Теперь они лежали на земле с распоротыми глотками, а к Ветрувию подвели уже пленниц — тех самых орчанок, которых обнаружили под кряхтевшими дезертирами: избитых, рыдавших, уродливых. Орки уродливые — у них кожа зеленая. Их женщины мало отличались от мужчин — та же зелень. Орчанки плакали, прикрываясь остатками одежды, и валялись в ногах у Ветрувия, но он все равно приказал их казнить.
— Они из клана Лабрука, — спокойно произнес Спурий из‑за плеча центуриона. — Лабрук — союзник Империи.
— Казнить, — сказал Ветрувий.
— Так нельзя.
Ветрувий повернул свою лысую голову.
— Хочешь что‑то сказать, опцион?
— Да, центурион, — невозмутимо произнес Спурий. — Если легат узнает, что мы казним его союзников, будут проблемы.
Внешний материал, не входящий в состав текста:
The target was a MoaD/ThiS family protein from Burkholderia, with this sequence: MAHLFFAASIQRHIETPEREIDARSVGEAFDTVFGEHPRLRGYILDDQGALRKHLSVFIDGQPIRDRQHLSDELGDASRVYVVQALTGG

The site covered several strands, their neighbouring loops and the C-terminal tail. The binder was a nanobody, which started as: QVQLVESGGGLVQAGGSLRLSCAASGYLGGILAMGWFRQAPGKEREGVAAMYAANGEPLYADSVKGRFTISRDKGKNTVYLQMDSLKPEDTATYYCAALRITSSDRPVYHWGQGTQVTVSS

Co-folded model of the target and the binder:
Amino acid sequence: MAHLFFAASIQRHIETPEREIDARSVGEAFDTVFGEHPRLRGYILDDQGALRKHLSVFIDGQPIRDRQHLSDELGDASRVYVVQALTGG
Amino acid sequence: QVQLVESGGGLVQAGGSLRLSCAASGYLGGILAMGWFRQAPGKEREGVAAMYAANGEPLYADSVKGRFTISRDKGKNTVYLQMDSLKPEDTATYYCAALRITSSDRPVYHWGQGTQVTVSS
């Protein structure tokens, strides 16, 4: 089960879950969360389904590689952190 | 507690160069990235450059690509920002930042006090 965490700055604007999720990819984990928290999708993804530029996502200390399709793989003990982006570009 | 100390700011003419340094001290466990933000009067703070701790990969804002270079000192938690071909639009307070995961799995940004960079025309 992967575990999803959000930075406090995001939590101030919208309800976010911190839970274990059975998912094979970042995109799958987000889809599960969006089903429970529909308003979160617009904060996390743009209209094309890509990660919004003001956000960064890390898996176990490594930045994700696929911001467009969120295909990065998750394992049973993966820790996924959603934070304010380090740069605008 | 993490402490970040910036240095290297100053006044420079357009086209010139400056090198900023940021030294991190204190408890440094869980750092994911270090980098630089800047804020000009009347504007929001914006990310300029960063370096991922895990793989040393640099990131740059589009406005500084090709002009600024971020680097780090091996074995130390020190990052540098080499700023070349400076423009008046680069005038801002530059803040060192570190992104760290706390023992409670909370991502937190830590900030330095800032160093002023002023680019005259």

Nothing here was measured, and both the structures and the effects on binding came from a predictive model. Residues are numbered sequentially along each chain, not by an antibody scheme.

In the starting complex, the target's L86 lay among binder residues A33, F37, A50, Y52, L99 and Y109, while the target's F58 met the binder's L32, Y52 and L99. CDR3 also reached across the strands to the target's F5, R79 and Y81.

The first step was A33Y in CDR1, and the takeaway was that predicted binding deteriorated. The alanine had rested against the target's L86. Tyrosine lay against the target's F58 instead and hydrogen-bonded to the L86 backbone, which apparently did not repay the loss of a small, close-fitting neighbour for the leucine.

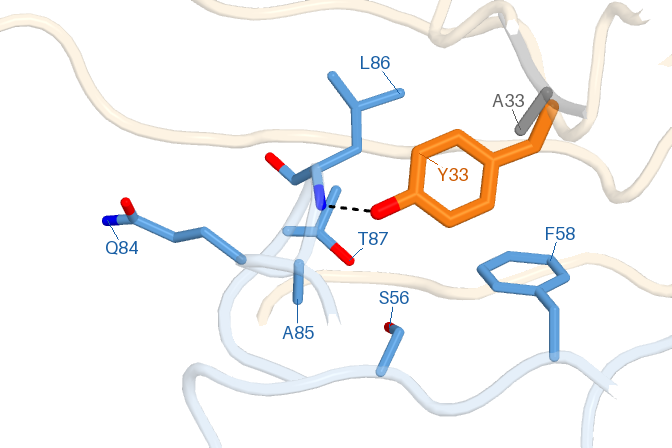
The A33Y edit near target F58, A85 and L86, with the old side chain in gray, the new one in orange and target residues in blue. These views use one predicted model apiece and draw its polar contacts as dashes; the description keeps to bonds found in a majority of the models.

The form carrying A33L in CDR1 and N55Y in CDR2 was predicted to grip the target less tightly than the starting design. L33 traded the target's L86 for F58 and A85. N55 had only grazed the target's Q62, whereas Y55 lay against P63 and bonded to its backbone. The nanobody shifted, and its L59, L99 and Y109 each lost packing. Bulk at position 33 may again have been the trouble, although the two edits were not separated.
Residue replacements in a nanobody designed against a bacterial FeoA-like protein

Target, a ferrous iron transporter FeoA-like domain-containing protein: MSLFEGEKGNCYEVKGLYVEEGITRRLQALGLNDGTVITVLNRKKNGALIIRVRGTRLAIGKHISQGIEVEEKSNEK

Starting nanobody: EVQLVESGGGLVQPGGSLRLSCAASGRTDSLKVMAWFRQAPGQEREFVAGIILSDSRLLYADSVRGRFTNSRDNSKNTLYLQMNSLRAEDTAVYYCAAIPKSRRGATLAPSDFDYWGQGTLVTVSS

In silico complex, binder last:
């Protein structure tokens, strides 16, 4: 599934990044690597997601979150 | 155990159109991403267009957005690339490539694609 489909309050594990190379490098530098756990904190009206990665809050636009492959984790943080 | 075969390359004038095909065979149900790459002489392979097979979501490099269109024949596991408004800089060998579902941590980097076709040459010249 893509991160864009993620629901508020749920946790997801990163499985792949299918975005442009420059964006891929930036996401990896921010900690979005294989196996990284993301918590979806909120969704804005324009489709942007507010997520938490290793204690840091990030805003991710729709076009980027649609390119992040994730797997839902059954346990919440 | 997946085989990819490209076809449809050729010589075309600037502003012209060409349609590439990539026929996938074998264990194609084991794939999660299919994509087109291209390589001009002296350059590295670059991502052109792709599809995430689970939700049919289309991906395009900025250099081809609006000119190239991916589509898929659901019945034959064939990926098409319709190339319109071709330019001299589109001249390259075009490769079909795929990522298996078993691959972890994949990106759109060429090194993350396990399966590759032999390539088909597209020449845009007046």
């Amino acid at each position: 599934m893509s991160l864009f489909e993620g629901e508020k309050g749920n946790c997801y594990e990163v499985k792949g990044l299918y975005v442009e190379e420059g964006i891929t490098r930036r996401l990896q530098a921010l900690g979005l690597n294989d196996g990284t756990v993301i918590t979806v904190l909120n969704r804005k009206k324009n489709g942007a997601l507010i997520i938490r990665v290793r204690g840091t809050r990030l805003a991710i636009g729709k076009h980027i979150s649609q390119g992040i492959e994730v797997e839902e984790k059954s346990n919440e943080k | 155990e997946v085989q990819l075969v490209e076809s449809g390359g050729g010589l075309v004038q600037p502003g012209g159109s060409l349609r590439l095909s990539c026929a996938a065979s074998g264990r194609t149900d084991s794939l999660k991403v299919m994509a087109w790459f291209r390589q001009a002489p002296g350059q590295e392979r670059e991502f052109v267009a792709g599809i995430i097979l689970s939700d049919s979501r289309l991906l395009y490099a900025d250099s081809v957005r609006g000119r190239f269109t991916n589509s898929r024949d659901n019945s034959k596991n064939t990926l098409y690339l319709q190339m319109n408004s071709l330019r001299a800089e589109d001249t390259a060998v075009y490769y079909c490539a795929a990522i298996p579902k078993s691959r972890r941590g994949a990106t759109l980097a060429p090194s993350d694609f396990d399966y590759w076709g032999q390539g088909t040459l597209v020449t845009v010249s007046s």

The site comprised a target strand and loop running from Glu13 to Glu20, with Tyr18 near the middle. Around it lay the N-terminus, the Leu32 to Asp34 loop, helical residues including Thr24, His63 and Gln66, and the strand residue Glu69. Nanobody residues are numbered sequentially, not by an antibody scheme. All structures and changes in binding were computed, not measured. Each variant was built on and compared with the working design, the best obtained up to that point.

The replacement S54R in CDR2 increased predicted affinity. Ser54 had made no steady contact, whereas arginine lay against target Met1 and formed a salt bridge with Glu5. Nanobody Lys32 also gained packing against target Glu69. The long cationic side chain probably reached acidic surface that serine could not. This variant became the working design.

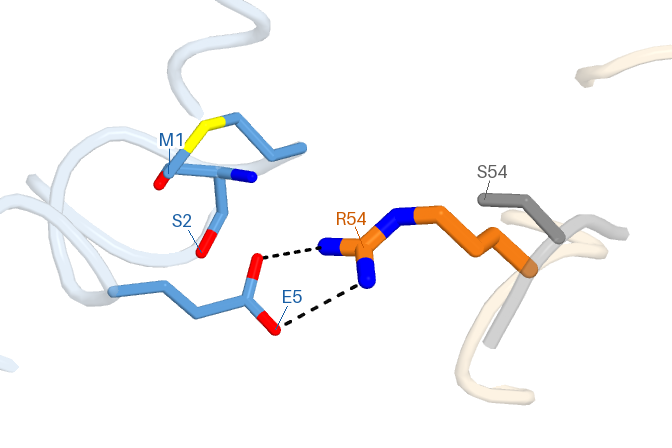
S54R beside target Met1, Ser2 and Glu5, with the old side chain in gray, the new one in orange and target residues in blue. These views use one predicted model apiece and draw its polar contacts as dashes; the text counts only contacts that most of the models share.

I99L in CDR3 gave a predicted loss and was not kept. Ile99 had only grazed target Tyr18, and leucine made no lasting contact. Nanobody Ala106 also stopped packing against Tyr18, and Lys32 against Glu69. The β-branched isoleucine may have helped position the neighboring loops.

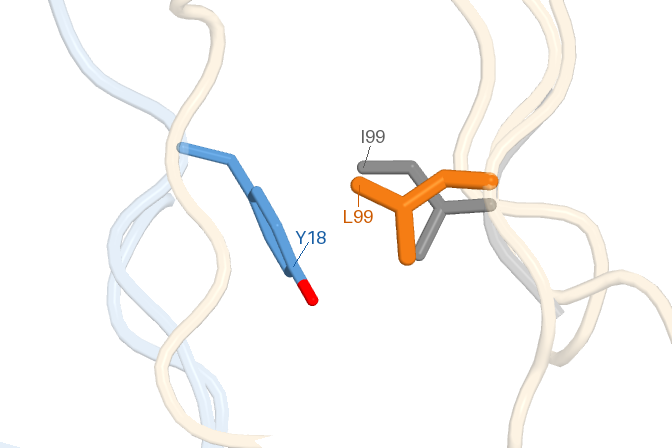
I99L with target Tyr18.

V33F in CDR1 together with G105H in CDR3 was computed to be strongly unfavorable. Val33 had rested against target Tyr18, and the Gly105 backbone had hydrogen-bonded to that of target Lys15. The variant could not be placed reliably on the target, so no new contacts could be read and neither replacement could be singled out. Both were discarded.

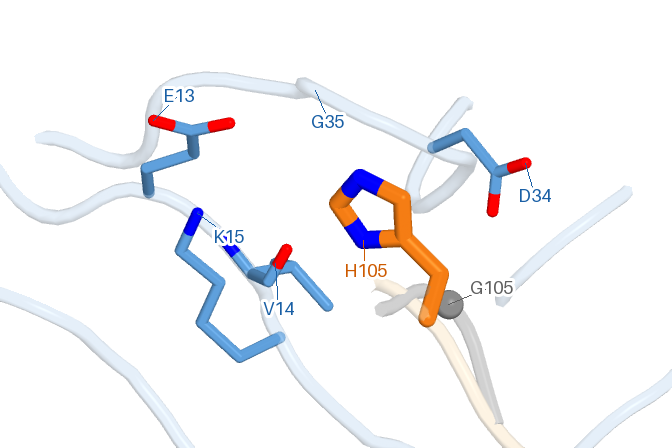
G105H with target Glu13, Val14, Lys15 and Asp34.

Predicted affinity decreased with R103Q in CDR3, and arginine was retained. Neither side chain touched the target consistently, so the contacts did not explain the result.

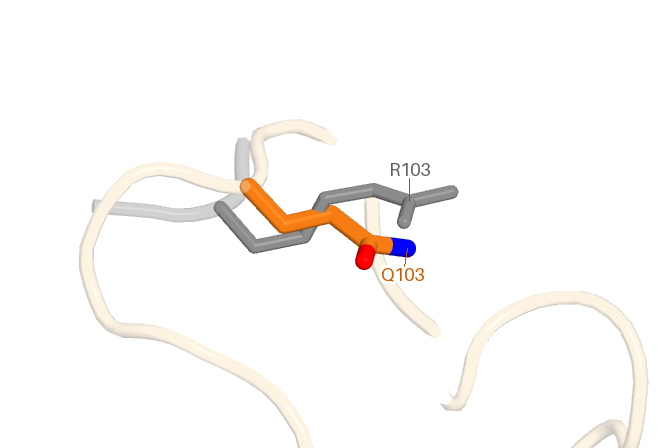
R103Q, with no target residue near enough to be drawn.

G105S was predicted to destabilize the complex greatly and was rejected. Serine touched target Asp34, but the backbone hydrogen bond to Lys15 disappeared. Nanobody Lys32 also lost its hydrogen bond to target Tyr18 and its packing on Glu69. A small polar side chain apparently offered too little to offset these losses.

Ветрувий некоторое время разглядывал его, затем усмехнулся и повернулся к замершему палачу.
— Казнить.
«Уебок», — подумал Спурий.
Спурий служил в манипуле Ветрувия всего три месяца.
Его назначил сюда легат.
Раньше центурион выбирал себе опциона, то есть порученца, сам — из числа преданных ему солдат. Сейчас, после реформы Мария, этим занимался легат. Так он мог хоть как‑то контролировать центурионов.
«Я должен отстранить Ветрувия, — подумал Спурий. — Но командовать тогда придется самому, а я не умею. Я должен понять. Ветрувий — уебок, избивает солдат почем зря, но те готовы ради него на все, хоть в бездну к Ургмунду отправиться…. Почему?»
Ветрувий — бушующее пламя. Лысый хрен с зычным голосом.
«Я слишком холоден, слишком рационален, — с сожалением подумал Спурий. — Я в не силах понять пламя, однако… Пожалуй, я смог бы его затушить».
Он задумался.
— Эту оставьте, — внезапно сказал Ветрувий.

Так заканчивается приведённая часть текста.